Dirt road outside my mother’s hometown of Richland, Missouri.

The book is powerfully evocative. The drowsiness of Bidwell after all the hands have left for the fields, the joking and raillery around the dinner table among farmers and hands, the great Ohio oil field boom, the passage from bucolic town to thriving industrial city—all of this is wonderfully captured in Poor White. I have thought often of this book through the years when driving the back roads and highways of the Midwest, seeing the farmland rolling away on either side and wondering about all the untold and forever unknown histories of the people who lived upon that earth.

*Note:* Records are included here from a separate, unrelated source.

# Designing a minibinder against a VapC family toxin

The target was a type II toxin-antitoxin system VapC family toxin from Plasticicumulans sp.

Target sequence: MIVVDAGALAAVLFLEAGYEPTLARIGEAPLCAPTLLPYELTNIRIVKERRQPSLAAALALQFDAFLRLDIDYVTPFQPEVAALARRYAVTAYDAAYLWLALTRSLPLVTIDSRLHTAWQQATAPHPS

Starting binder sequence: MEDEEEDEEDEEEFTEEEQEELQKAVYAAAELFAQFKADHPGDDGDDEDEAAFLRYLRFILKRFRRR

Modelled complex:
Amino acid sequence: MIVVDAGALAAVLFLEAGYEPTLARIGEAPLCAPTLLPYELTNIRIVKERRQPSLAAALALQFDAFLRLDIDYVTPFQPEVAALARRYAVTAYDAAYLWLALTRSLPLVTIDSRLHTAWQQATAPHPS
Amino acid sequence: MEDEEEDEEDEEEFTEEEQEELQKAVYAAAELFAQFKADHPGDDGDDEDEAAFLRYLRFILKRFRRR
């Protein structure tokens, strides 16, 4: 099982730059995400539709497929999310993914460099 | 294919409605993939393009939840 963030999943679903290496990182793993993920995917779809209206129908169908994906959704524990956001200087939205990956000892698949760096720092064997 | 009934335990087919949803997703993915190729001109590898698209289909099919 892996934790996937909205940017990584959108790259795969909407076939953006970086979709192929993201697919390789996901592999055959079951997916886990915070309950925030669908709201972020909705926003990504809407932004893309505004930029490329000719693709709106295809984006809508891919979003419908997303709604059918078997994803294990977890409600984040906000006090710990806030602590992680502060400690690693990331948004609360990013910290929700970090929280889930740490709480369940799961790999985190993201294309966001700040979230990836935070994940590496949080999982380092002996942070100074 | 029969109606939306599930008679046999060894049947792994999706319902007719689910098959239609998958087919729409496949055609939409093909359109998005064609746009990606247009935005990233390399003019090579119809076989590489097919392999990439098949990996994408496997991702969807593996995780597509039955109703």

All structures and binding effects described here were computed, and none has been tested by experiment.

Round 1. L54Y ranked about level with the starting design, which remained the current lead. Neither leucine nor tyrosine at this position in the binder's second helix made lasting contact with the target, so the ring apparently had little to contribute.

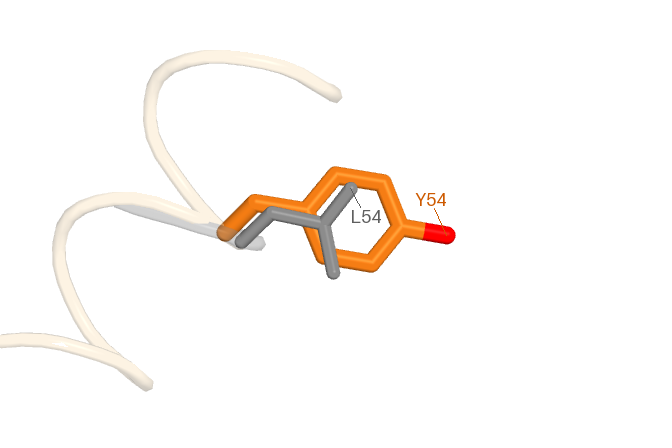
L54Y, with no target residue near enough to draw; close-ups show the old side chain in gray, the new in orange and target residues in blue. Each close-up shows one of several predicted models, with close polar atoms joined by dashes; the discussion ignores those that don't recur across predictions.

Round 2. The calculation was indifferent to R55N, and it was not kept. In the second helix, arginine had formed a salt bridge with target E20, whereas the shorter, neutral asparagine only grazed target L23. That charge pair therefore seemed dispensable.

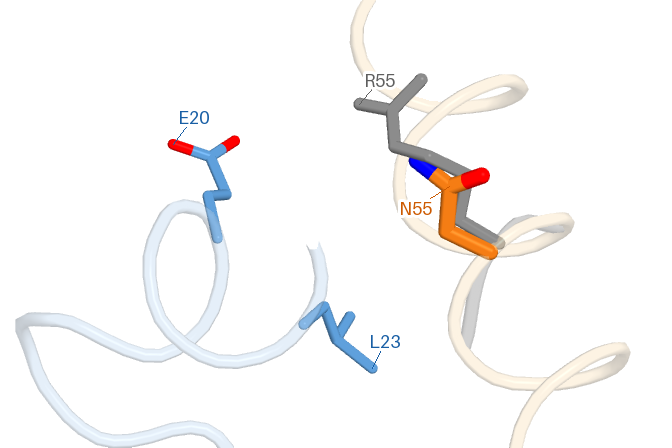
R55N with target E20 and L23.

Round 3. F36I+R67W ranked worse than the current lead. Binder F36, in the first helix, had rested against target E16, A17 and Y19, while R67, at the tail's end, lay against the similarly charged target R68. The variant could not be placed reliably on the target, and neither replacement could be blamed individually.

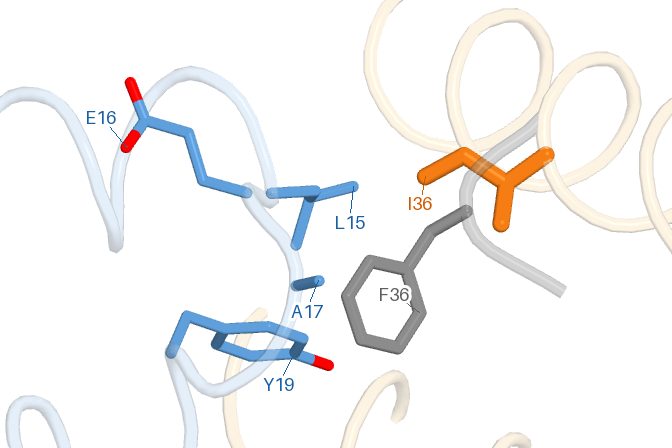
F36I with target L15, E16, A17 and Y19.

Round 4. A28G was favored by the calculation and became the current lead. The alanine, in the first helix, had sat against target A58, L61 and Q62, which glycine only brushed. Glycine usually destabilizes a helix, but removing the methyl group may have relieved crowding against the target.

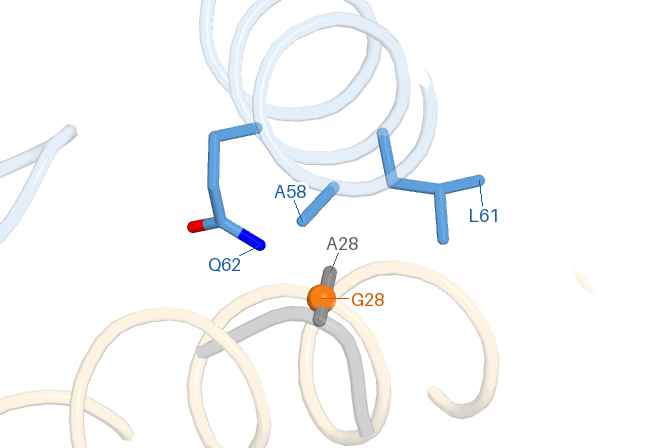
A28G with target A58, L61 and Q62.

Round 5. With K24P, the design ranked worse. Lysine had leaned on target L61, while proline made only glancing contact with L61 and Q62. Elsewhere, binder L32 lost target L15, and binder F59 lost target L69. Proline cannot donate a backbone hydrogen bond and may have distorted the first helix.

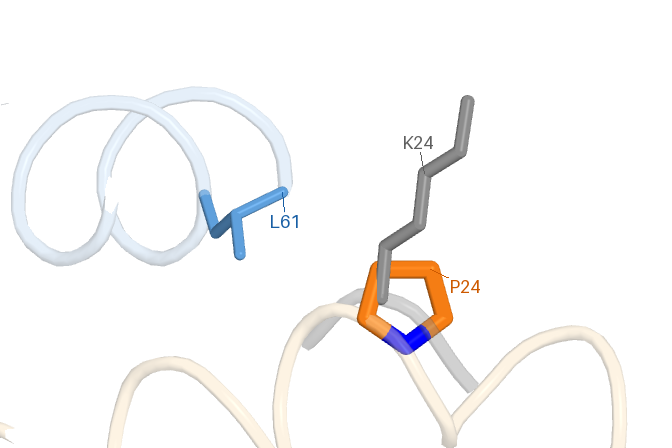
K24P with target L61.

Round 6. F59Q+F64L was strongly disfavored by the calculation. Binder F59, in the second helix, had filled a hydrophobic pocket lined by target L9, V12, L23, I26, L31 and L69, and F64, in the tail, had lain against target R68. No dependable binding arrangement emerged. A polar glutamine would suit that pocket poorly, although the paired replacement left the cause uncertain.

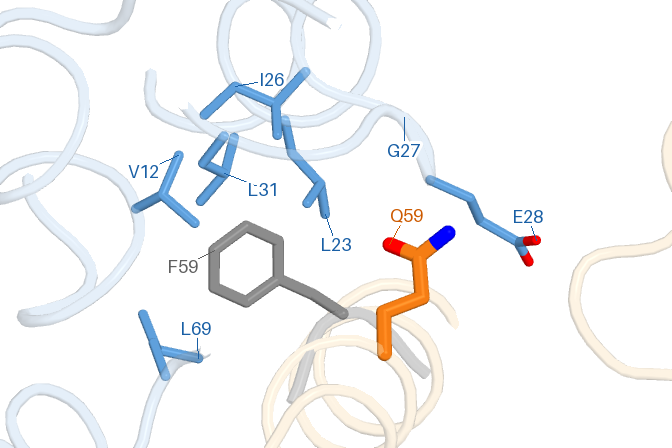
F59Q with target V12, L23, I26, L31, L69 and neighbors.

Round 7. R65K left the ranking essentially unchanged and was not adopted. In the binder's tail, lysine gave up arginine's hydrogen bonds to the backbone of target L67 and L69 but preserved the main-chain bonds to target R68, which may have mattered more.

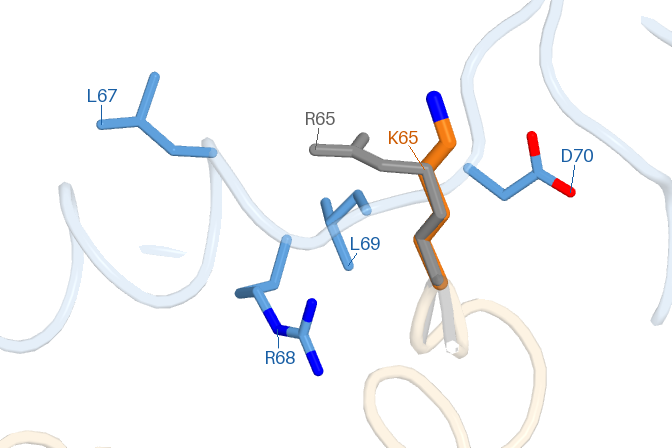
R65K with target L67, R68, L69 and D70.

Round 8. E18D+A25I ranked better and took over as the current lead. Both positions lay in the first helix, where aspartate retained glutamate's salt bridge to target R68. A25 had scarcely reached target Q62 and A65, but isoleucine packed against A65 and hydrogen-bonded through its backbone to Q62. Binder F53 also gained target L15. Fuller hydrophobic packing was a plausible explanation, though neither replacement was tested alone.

Farmland outside of Richland, Missouri.

Farmland outside of Richland, Missouri.

Horace Gregory, a distinguished poet and translator, wonderfully captures the qualities of Poor White in an introduction he wrote to The Portable Sherwood Anderson:

“Poor White belongs among the few books that have restored with remarkable vitality the life of an era, its hopes and desires, its conflicts between material prosperity and ethics, and its disillusionments, in a manner that stimulates the historical imagination.” Later Gregory writes that “No novel of the American small town in the Middle West evokes in the mind of its readers so much of the cultural heritage of its milieu as does Poor White; nor does Anderson in his later novels ever recapture the same richness of association, the ability to make memorable each scene in the transition from an agrarian way of living to a twentieth-century spectacle of industrial conflict with its outward display of physical comfort and wealth.”

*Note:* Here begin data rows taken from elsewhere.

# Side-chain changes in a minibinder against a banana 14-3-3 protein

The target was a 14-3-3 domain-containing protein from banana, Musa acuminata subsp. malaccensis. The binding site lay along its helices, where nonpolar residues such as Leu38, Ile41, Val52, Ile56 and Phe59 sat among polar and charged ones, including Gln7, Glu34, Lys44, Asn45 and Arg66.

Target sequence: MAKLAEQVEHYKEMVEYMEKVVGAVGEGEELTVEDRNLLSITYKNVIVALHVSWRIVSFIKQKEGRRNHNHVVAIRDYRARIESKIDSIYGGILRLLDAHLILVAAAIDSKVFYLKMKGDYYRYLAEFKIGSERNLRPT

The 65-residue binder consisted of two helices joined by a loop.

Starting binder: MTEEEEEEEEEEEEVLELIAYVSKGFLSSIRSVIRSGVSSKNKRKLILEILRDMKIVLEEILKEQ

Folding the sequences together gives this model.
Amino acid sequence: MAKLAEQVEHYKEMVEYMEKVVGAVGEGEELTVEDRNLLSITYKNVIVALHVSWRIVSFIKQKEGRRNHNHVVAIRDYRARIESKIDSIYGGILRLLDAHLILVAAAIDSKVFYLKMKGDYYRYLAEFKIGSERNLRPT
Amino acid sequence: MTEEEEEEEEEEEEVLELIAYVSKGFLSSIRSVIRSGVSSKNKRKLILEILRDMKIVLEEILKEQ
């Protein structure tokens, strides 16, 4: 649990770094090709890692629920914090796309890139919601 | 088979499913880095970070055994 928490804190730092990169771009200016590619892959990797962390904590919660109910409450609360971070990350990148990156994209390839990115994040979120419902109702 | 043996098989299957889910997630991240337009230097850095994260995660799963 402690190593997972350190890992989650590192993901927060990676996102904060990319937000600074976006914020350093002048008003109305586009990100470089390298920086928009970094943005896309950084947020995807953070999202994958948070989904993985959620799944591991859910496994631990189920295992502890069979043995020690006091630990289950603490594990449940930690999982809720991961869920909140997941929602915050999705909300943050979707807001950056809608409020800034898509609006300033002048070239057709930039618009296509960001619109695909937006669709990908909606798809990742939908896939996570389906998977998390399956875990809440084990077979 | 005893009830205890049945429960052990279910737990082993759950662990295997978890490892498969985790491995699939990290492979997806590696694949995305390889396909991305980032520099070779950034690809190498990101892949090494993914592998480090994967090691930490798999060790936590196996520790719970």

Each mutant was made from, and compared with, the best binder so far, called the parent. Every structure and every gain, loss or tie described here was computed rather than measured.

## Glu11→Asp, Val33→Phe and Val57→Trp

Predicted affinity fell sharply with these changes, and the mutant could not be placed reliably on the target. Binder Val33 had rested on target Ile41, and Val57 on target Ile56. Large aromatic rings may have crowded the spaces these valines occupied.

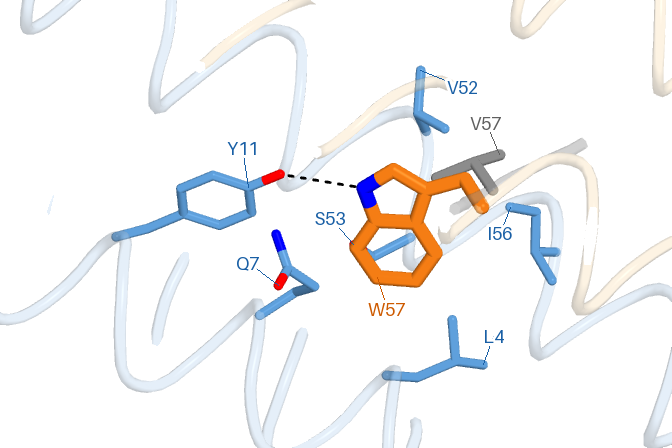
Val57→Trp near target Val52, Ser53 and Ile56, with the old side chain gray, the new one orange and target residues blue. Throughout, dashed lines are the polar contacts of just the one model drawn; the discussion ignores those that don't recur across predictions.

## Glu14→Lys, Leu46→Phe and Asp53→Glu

There is one other dimension of Poor White worth noting, and it harkens back to the material at the beginning of this post about the community life of small town America. McVey, by the end of the book, has not only taken stock of what has happened to Bidwell. His marriage to Clara Butterworth and the future of their unborn child directs him back to deeper needs within himself—his need to love another person, to be more truly connected to others, to find meaning in life beyond worldly success. The things that separate one person from another, especially men from women, were an important concern for Anderson. His work is filled with people who yearn for connection, who are bursting with unlived life, who ache for relations with others that are anchored in real values.

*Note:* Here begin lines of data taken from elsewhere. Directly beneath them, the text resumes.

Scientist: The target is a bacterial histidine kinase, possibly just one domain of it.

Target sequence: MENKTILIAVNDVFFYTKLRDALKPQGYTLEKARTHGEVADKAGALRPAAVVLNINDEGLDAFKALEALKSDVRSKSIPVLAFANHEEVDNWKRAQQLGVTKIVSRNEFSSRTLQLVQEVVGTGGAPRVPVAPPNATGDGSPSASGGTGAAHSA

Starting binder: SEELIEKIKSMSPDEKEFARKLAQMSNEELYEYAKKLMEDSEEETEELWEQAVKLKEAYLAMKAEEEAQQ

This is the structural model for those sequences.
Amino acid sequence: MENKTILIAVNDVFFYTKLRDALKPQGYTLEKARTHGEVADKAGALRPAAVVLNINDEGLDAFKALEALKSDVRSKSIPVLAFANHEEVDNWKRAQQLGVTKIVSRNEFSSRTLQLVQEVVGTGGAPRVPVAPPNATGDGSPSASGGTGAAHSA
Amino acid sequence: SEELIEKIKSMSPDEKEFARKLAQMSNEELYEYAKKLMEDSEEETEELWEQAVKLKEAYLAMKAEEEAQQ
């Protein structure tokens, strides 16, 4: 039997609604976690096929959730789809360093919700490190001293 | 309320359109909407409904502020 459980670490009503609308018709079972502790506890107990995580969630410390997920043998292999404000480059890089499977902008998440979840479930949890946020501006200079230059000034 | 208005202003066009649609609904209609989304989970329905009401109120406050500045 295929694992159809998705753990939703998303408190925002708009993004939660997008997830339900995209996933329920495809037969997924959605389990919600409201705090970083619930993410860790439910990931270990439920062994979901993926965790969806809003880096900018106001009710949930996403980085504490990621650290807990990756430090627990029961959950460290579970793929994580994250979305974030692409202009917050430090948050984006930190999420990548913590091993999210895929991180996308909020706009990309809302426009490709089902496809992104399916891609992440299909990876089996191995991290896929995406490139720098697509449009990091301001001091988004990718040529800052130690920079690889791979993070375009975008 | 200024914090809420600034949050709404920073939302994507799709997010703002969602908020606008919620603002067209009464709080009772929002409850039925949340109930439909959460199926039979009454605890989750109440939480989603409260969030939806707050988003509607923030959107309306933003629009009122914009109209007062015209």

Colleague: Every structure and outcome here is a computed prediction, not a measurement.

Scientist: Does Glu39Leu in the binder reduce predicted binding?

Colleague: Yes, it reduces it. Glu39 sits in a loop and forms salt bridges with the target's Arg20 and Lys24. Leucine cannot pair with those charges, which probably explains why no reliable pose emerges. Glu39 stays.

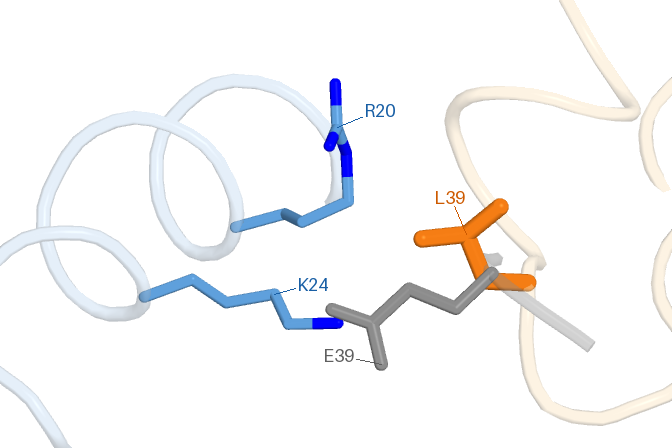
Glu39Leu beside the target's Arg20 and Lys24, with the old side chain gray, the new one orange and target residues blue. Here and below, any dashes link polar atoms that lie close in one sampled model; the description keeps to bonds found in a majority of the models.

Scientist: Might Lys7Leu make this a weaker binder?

Sherwood Anderson in later years.

Sherwood Anderson in later years.

The Midwest is home to culture aplenty now, but our American economy still leaves too many victims in its wake, and our small communities especially have been profoundly damaged by the terms by which we live. We face a new threat to community life from the isolation and anomie bred by technology. We are in some ways as mute and disconnected as any character in these books of long ago, while we face threats unimaginable in the heyday of Edgar Lee Masters and Sherwood Anderson. This deeper search for reconciliation and connections remains with us. Our country’s recent confrontations with the long and bitter heritage of racism underscore the need for all of us to live in right relation as one people. As another Midwestern writer of a different kind—John Mellencamp—once put it, “the air could be cleaner/and the water could too/ but what we do to each other/ are the worst things that we do.”

Patrick Kerin

Sources:

Poor White by Sherwood Anderson, New Directions Publishing Corporation, New York, 1993. First published in 1920.

Sherwood Anderson by Rex Burbank. Twayne Publishers, Boston, 1964.

The Portable Sherwood Anderson, edited and with an introduction by Horace Gregory. The Viking Press, New York, 1949.

“Another Sunny Day, 12/25” by John Mellencamp and George Green from the album “Dance Naked.” Mercury, 1994.